2020 yılında 1.5 trilyon dolar olan bu teknolojilerin pazar değerinin 2030’a kadar 9.5 trilyon dolara ulaşabileceği tahmin ediliyor. Bu teknolojilerde ABD ve Çin arasında ciddi bir rekabet var. Yeni tekno-ekonomik paradigmayı bu iki dev şekillendirmeye çalışıyor olsa da diğer ülkelerin performansı da gelecek için oldukça belirleyici olacak. Zira bazı gelişmiş ülkeler bu dönüşüme ayak uyduramayıp gerilerken, birkaç gelişen ülke ise bu yeni fırsat penceresini değerlendirip küresel ekonomideki ağırlığını artıracak.
HANGİ ÜLKE DAHA HAZIR?
UNCTAD’ın raporu, ülkelerin öncü teknolojileri kullanmaya, benimsemeye ve uyarlamaya hazır olup olmadıklarını değerlendirmek amacıyla bilgi ve iletişim teknolojileri, beceriler, Ar-Ge, endüstriyel kapasite ve finans göstergelerini bir araya getiren ‘öncü teknolojilere hazırlık endeksi’ sonuçlarını ortaya koyuyor. 166 ülkenin değerlendirildiği bu endekste, ilk 10 sırayı yüksek gelirli ülkeler alıyor: ABD, İsveç, Singapur, İsviçre, Hollanda, Güney Kore, Almanya, Finlandiya, Hong Kong ve Belçika. Ekonomileri eskisi kadar yenilikçi olmayan İngiltere, Fransa, İspanya ve İtalya gibi köklü Avrupa ülkelerinin ilk 10’da yer alamaması dikkat çekiyor. Yaşlanan nüfusu ve yıllardır devam eden müzmin ekonomik durgunluğu nedeniyle dinamizmini kaybeden Japonya ise listenin 19. sırasında. Her ne kadar bazı teknolojilerde ABD’nin önüne geçmiş olsa da Çin, bu listenin 35. sırasında yer almış. Çin’in beklenenden daha düşük bir sırada olmasının nedeni olarak, internet kapsama alanı ve geniş bant hızındaki bölgesel eşitsizliklere atıf yapılmış.
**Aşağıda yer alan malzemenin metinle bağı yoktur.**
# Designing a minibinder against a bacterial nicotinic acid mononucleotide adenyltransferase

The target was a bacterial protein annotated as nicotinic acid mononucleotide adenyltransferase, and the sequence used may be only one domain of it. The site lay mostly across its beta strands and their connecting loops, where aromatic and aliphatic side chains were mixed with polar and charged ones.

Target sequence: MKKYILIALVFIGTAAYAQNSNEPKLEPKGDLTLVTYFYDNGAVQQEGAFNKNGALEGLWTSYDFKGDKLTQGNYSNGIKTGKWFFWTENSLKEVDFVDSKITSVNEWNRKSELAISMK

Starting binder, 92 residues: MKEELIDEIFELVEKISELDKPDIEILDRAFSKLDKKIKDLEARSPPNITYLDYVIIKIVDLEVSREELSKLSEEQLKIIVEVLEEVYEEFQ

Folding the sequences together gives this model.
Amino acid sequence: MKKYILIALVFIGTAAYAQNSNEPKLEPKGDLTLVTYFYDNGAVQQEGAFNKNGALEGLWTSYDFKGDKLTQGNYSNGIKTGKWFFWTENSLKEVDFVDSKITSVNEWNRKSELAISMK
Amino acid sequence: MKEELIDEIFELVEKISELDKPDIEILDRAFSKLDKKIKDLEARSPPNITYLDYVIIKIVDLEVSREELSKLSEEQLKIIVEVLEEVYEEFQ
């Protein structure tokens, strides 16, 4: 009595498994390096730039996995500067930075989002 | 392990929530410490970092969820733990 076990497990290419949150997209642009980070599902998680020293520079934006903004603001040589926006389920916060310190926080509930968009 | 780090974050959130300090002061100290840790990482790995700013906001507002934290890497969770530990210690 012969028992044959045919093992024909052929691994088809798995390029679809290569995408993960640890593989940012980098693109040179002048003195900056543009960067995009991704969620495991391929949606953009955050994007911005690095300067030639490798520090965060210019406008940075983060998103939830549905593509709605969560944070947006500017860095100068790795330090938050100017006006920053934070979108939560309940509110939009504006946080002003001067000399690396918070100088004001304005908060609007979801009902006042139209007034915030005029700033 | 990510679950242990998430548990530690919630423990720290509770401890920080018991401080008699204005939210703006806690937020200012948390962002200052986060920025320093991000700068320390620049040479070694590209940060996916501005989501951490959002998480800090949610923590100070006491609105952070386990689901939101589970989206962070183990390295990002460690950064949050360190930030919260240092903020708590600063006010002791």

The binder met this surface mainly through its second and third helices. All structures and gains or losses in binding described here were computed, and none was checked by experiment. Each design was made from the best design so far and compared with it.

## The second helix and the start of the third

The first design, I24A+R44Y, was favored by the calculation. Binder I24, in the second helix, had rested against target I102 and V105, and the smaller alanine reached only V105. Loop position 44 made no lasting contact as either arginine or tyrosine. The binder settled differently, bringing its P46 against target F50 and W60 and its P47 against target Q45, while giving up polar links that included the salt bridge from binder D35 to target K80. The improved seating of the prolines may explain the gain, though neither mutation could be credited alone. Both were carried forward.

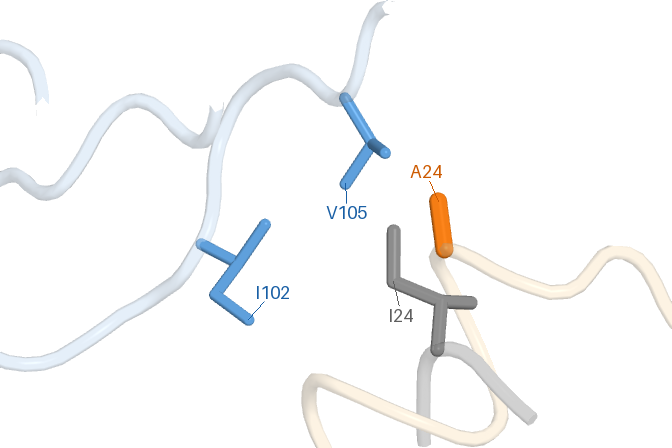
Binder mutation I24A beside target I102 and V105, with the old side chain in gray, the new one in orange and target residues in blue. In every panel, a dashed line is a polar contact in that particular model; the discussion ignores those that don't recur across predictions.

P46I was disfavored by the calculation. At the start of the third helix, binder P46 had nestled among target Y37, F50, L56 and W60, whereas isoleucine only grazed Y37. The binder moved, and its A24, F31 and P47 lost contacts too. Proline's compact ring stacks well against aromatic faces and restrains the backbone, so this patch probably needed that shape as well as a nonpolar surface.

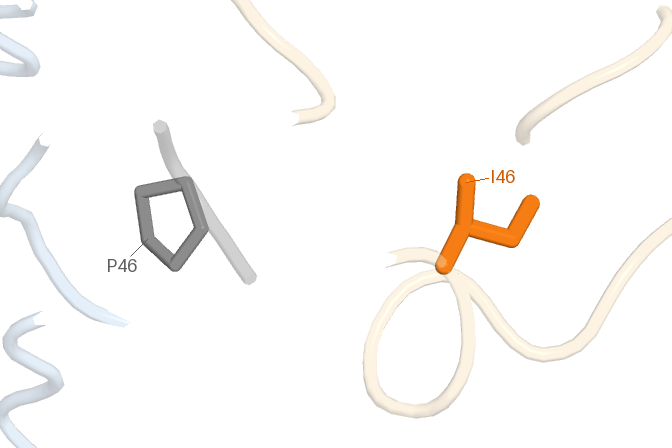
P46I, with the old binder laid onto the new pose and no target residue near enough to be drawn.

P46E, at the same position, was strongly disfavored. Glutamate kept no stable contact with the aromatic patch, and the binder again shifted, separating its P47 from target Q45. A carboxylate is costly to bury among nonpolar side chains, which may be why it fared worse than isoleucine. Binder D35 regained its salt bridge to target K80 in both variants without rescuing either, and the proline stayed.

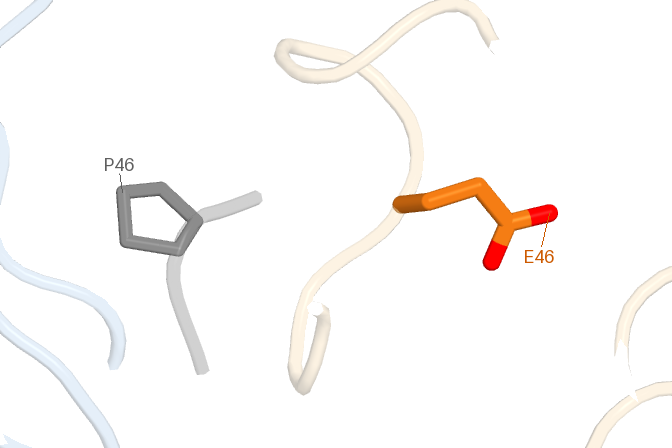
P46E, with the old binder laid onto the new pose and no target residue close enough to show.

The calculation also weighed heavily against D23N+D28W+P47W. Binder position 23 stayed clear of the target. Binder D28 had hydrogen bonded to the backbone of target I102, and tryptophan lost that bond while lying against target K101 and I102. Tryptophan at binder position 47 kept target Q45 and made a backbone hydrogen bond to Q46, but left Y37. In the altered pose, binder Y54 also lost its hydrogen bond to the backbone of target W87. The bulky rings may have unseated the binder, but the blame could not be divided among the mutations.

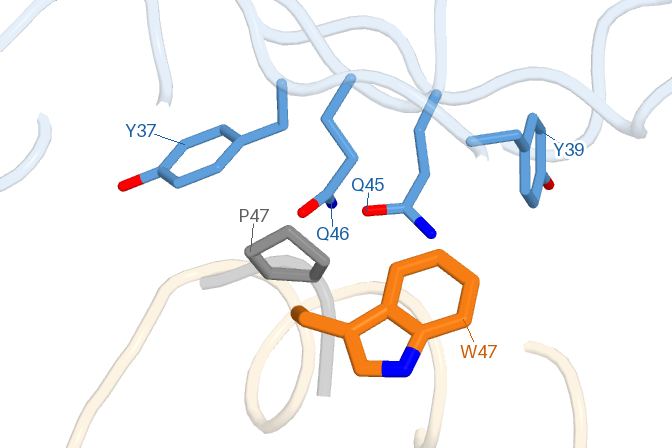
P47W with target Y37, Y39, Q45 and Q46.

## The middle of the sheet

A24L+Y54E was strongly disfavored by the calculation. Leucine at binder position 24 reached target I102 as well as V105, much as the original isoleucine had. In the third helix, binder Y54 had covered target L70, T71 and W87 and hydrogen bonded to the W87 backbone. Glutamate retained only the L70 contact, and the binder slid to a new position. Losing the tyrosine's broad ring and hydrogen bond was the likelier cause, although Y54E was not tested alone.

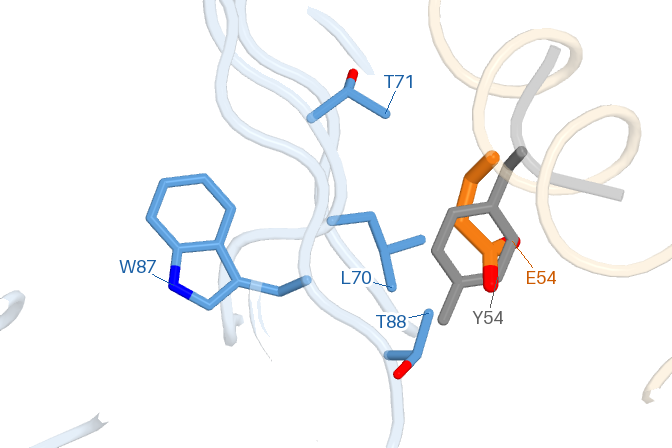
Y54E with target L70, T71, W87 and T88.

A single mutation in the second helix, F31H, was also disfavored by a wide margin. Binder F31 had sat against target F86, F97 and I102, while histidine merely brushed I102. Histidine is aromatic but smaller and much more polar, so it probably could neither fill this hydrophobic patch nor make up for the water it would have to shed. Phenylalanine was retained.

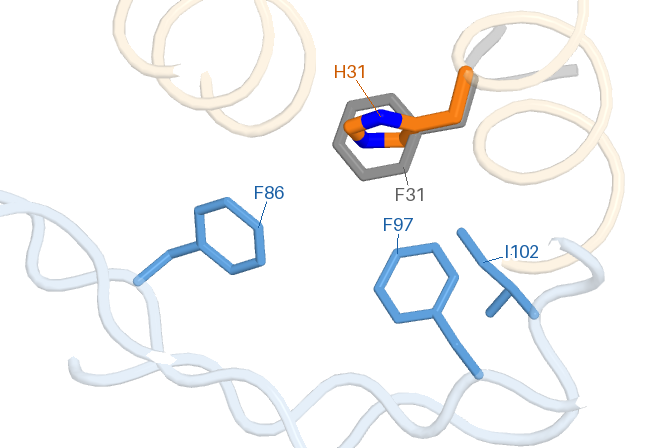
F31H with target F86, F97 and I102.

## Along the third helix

POTANSİYELİ GERÇEĞE DÖNÜŞTÜRMEK
Türkiye, listenin 53. sırasında. Bu sıranın Türkiye’nin gerçek potansiyelini yansıttığını söyleyemeyiz. Buradaki 17 teknolojinin hepsinde başarılı olmamız gerekmiyor. Mevcut teknoloji kapasitemiz ve ölçek ekonomisi buna müsaade etmez. Ama bu öncü teknolojilerin 5-6 (güneş enerjisi, rüzgar enerjisi, elektrikli araçlar, drone ve 5G gibi) tanesinde hatırı sayılır ağırlığa sahip bir küresel oyuncu olabiliriz. Zaten bu teknolojilerde belli bir mesafe kat ettiğimiz ortada. Çıtayı daha da yukarılara taşıyabiliriz. Kamu teşviklerinde bu teknolojilere daha fazla ağırlık vererek yerli ve milli kapasite geliştirmeye devam etmeliyiz.